Much like cloud and other technology that is used by IT and only later given a catchy, marketable name, IT has been involved in collecting, analyzing, and making decisions based on big data for, well, ever.
Whether it has focused on quality of service, bandwidth management, or performance, IT has collected big operational data and used it to make decisions that improve the quality and security of service delivery. So it was somewhat bemusing to read Joe McKendrick’s blog on big data and discover that most organizations consider data analysis a business function, not an IT function.
Today, 95% of businesses do not consider data analysts a part of their IT staff. Instead, companies are now distributing that expertise to line-of-business groups throughout the company. The majority of respondents (58%) report data management is now embedded throughout their business as a dedicated function.
While we certainly don’t give the title “data analyst” to the folks in operations who can glance at a CPU utilization chart and immediately deduce that a memory leak is occurring and causing the system to overprovision resources as a compensatory measure, that’s exactly what these seasoned IT operators are doing – data analysis. It just so happens that they’re focused on operational data, not business data. They’re aggregating across the whole of the data center (and increasingly the cloud) and analyzing operational trends in order to address operational issues like performance, resource consumption, and security as quickly as possible.

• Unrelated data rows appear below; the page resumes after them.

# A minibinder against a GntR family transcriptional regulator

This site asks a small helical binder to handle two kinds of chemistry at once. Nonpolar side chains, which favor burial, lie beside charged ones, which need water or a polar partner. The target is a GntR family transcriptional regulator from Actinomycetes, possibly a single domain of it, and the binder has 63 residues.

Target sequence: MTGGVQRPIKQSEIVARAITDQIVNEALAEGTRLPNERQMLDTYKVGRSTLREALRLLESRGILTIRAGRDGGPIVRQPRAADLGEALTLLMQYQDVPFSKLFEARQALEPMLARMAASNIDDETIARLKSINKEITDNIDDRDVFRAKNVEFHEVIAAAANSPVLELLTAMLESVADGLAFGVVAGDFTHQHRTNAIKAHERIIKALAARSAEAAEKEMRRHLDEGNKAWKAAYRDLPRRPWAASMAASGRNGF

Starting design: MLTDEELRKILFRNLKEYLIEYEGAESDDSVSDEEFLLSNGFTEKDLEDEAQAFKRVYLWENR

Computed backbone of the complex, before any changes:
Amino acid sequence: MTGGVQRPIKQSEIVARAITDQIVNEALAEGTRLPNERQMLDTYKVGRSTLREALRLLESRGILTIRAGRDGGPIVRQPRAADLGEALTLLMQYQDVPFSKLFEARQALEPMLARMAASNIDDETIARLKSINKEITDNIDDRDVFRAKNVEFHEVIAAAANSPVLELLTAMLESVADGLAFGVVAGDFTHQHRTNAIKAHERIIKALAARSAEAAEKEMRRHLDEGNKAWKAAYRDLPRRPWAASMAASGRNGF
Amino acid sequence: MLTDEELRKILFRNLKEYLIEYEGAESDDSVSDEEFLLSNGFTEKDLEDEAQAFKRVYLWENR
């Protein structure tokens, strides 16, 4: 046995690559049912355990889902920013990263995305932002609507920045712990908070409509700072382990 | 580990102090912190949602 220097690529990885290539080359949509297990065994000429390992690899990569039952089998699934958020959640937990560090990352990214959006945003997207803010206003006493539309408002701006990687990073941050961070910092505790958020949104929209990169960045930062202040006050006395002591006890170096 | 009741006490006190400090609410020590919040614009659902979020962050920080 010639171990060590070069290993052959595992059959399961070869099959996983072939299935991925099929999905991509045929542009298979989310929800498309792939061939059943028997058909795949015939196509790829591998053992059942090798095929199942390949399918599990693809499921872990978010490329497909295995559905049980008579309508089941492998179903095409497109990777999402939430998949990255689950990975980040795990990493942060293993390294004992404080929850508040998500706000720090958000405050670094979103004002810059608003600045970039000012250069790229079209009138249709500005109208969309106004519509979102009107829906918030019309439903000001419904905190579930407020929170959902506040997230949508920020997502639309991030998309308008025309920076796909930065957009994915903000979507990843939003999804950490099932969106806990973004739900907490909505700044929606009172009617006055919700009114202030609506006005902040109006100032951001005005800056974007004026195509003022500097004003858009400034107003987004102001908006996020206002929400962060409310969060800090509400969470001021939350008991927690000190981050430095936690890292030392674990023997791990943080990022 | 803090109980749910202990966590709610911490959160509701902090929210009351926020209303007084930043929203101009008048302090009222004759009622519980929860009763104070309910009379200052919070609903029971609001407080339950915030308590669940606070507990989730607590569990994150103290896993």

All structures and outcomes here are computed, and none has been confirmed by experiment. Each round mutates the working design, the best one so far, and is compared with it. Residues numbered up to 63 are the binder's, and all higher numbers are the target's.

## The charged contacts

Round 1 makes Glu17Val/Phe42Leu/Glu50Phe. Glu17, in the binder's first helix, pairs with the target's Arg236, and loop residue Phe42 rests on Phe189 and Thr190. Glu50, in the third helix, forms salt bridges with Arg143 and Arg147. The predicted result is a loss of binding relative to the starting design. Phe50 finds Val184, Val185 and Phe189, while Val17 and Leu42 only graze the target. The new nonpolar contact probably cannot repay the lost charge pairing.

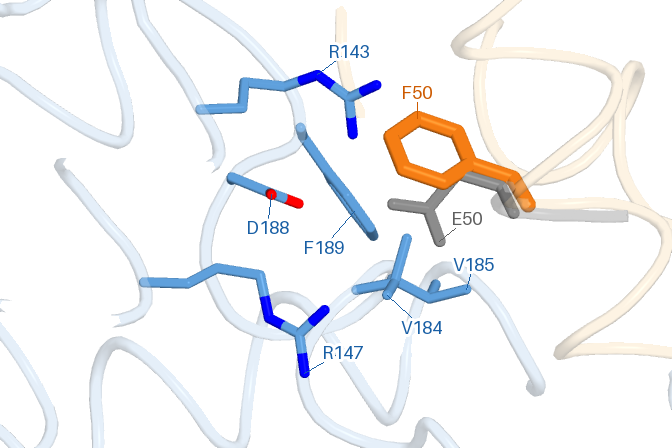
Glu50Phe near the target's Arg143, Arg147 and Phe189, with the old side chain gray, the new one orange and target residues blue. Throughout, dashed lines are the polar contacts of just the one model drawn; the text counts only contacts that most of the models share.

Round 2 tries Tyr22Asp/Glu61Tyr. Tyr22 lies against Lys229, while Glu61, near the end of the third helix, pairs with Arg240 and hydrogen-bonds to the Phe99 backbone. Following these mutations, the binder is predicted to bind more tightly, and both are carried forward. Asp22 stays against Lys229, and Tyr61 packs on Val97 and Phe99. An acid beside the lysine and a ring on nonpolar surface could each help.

Big Operational Data, as it were, has been the foundation of improving operations for as long as log aggregators and inline monitoring solutions have been deployed in the data center. Much in the way we marvel at the ability of old school assembly programmers to peruse a Matrix-like screen full of hex codes and point at two instructions as the root cause of a problem, so do operators today analyze logs and output and charts produced by a menagerie of infrastructure services and rapidly deduce through their analysis from whence a problem originates.
The Convergence of BIG Business and Operational Data
Big operational data has the potential to add significant value to the business. In a world where micro-seconds of delay translate to lost revenue and customers, it is imperative that operations be able to quickly track down the causes of delay and redress. That means analyzing operational data and making decisions to reroute traffic, tweak policies, or turn on services that will improve performance, resource utilization or security.
Additionally, some big data is equally valuable to both IT and the business. Browser, location, identity, device form factor. These pieces of data are pertinent to operations as it enables the codification of policies regarding access and security and to business to understand the habits and preferences of its (potential) customers. This data exists across a variety of systems in the data center (and without) and must be used by both operational and business data analysts alike if organizations are to fully take advantage of big data.
There are plenty of ways in which IT can take advantage of big operational data – from more tailored delivery policies to improving the bottom line through better provisioning of resources and optimizing performance. Doing so, however, requires analysis of the data, either formally or informally. Data analysis, whether of operational or business data, is still analysis.
There is a role for IT operations in big data, and big data has a role in IT operations.